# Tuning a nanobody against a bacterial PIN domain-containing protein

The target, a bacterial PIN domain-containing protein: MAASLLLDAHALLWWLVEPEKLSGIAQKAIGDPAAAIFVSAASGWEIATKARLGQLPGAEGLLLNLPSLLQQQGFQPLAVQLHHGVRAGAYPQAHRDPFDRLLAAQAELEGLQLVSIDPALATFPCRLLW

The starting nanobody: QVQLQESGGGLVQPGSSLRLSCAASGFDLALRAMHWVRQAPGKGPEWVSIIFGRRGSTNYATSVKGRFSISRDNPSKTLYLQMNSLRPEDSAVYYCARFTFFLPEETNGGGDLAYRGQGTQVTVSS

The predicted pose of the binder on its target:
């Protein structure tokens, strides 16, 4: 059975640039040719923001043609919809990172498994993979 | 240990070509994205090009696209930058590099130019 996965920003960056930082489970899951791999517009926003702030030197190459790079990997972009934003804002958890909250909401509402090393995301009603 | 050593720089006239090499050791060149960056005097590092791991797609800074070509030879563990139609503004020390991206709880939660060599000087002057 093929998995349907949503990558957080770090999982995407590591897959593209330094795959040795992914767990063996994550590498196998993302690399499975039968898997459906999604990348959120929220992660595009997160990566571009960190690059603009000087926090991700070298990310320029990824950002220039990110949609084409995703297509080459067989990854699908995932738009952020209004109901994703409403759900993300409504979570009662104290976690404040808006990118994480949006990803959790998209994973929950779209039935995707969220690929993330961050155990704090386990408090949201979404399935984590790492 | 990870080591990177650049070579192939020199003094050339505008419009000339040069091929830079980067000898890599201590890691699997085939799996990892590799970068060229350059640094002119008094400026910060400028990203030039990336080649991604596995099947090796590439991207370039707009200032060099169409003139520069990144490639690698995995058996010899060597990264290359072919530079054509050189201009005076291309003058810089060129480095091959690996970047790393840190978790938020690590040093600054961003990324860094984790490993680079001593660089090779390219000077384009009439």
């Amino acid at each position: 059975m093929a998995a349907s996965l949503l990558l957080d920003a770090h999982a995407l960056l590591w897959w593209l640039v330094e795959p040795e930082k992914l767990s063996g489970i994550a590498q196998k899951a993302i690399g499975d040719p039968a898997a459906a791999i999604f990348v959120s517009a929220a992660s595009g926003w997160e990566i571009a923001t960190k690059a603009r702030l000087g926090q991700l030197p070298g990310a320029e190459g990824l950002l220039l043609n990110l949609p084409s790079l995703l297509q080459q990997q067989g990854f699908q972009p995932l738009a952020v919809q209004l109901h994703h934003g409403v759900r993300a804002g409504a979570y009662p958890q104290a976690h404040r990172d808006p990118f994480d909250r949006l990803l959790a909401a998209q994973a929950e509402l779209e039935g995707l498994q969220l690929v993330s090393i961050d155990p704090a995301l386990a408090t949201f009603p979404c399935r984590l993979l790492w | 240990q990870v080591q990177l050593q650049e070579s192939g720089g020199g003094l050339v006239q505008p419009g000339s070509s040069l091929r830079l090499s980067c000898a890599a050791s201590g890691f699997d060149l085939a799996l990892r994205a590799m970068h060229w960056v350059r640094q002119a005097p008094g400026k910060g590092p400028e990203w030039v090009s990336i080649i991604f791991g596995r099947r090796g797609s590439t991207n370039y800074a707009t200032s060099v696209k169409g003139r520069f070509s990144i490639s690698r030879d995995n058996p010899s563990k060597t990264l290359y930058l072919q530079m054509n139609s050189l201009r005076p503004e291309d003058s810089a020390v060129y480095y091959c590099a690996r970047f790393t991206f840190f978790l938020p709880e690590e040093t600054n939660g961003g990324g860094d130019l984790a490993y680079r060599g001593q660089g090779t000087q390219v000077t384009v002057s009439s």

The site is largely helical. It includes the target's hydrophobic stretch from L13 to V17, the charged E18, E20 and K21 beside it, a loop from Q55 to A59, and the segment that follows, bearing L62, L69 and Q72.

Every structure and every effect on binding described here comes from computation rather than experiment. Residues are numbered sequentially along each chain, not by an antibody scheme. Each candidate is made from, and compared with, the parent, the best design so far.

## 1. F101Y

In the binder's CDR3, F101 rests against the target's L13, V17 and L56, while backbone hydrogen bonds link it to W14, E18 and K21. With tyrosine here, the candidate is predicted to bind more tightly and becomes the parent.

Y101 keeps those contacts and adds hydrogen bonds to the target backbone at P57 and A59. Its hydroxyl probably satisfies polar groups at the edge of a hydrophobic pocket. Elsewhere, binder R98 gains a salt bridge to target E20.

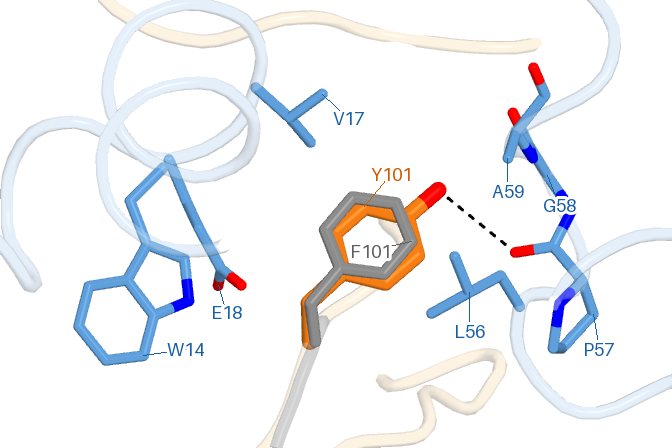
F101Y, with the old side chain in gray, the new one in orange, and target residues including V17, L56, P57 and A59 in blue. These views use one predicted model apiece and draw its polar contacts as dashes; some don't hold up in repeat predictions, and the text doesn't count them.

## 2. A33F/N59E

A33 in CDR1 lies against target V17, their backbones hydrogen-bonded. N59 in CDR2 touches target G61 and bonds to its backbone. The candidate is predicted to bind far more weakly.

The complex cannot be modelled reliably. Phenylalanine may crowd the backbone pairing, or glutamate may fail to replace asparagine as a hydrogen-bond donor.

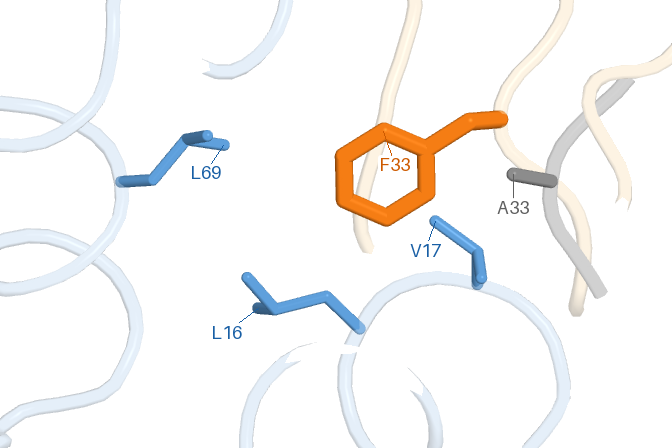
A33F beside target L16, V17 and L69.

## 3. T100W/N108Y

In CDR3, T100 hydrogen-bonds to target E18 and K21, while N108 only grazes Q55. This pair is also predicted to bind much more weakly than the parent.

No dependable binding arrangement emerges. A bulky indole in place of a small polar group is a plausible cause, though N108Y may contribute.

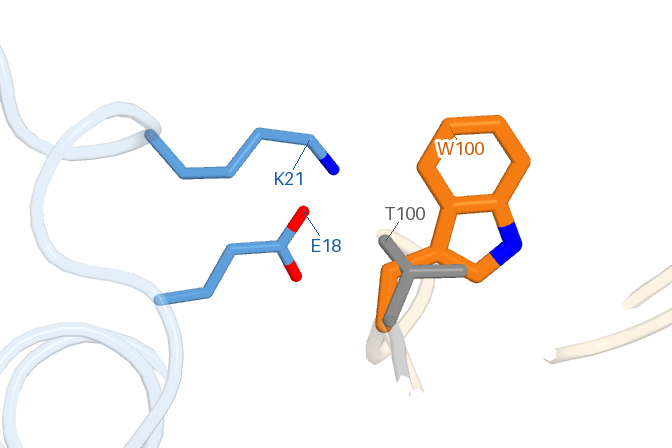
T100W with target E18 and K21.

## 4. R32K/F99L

*To do*. Show all lines in the records above that hold "beside".

*Written solution*.
The site is largely helical. It includes the target's hydrophobic stretch from L13 to V17, the charged E18, E20 and K21 beside it, a loop from Q55 to A59, and the segment that follows, bearing L62, L69 and Q72.
A33F beside target L16, V17 and L69.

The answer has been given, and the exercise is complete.